Burrito dining chain Chilango prepares to enter administration

Small investors who sank millions of pounds into a “burrito bond” scheme could lose most of their cash after the Chilango dining chain said it planned to call in administrators.

The collapse may lead to the closure of the group’s 12 Mexican-themed restaurants, with the potential loss of 152 jobs.

More than 1,000 investors bought £5.8m worth of mini-bonds in two fundraising efforts by Chilango, the most recent of which ended in April last year.

The scheme promised returns of 8% a year but in December Chilango warned investors it required a rescue restructure to cut rents and exit unwanted outlets.

Bond holders were given the chance to cash out or to convert their investments to preferential shares. It is understood that only about 20 cashed out and the process of conversion was not completed in the light of poor trading during the pandemic.

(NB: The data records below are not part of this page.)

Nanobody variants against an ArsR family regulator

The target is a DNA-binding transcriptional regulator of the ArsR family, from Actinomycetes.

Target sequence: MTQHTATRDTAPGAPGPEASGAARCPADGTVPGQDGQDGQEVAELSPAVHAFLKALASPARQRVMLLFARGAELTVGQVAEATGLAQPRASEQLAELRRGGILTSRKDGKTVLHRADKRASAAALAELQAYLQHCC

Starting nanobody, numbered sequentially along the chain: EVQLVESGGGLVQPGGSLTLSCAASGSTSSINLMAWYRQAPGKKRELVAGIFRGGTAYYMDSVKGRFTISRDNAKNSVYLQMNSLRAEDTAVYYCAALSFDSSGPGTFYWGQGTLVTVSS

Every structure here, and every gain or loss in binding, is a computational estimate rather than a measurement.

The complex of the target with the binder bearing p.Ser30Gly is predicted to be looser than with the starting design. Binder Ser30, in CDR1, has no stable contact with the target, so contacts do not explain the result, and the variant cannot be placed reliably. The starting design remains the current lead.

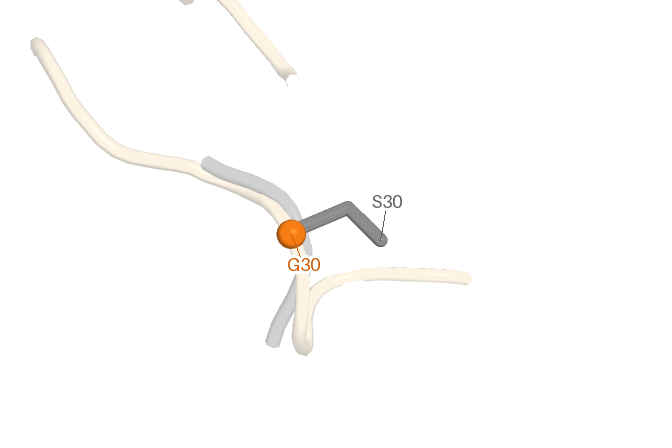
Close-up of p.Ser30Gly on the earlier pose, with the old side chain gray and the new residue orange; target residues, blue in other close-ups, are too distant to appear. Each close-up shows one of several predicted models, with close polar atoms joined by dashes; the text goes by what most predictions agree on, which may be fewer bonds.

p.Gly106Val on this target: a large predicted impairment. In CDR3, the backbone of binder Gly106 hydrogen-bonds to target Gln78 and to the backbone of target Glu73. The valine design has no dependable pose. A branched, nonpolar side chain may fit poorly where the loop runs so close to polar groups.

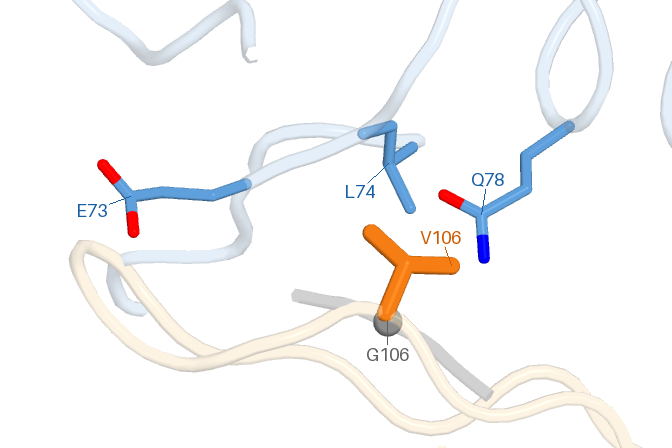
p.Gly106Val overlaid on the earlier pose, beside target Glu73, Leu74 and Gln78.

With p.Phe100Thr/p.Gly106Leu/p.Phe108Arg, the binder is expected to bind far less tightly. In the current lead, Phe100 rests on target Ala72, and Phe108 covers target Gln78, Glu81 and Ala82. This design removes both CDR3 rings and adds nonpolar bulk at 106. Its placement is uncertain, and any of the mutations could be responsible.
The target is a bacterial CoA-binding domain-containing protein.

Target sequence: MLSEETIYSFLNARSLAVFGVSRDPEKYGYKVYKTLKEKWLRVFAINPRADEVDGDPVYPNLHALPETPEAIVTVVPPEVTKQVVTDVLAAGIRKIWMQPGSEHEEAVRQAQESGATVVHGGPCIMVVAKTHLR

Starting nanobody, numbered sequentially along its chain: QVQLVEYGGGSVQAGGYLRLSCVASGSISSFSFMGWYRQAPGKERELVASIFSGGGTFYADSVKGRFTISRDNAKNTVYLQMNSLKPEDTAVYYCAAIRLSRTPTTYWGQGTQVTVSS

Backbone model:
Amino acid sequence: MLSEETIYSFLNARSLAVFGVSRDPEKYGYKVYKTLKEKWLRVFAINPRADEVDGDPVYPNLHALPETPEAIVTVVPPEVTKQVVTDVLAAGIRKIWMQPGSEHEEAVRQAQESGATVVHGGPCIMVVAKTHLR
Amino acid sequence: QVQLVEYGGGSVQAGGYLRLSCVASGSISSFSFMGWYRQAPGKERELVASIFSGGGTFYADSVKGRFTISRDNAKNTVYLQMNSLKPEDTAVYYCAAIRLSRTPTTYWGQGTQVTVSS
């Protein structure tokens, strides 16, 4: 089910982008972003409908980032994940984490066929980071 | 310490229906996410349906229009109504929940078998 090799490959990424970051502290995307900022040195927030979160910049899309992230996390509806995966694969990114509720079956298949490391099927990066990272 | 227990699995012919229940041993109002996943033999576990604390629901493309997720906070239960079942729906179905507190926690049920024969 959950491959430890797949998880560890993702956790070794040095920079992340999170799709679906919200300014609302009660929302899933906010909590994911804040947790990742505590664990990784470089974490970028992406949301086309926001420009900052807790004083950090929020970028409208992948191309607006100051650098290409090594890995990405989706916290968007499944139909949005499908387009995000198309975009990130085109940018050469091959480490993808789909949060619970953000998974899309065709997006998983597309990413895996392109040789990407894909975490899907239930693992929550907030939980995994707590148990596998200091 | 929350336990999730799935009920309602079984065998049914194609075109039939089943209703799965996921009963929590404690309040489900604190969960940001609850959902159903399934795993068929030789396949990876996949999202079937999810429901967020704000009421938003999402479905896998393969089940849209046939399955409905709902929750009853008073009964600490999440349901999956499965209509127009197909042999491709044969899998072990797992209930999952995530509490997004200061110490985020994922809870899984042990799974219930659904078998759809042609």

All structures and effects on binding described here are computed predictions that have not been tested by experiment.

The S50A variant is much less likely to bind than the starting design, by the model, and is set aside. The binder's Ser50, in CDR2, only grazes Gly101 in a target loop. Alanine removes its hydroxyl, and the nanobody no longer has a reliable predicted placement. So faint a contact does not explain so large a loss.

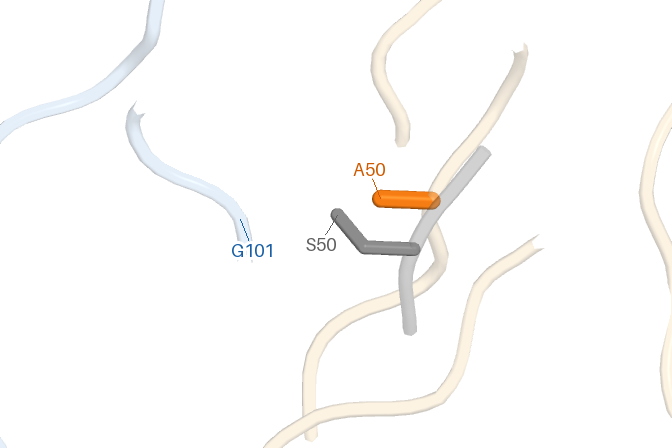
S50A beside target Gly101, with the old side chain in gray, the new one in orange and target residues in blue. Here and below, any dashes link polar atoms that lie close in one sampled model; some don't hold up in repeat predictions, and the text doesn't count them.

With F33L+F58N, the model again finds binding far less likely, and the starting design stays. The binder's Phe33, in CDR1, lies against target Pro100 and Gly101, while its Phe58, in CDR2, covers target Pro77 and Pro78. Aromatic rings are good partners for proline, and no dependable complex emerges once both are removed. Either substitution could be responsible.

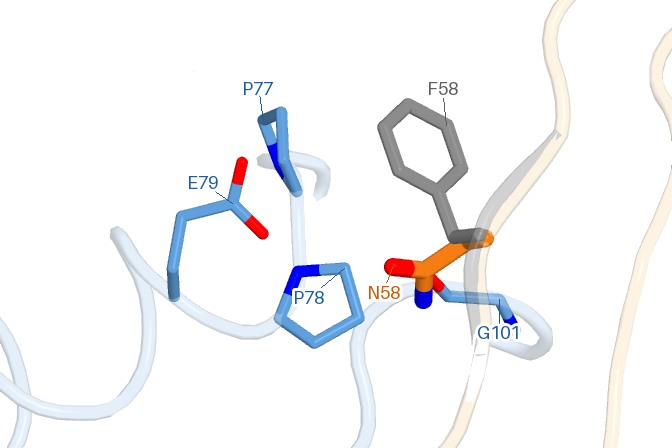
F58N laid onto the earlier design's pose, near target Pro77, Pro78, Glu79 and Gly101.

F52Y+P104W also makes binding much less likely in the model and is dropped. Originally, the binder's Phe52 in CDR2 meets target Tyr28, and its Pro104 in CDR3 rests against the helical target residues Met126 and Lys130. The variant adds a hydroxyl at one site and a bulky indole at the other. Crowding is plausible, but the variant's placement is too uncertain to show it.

If Chilango goes into administration, the bond holders will be reliant on returns from the sale of its assets, which the company warned last year could lead to them losing 99% of their investment.

A string of casual dining chains including Pizza Express and Azzurri, the owner of Zizzi and Ask, are planning to close outlets. The sector was already suffering from rising costs and falling visitor numbers before the pandemic forced them to close outlets for weeks.

Chilango said it was looking for a buyer but had been hit hard by lockdown.

“No business could have foreseen the impact the coronavirus crisis would have on our industry, with few sectors being hit harder by the pandemic than hospitality,” the group said.

“During this period we have done our very best to mitigate the pandemic’s impact, operating as much as is safely possible while implementing the various government support measures available. Unfortunately, these efforts have not been sufficient to secure the future of our business.”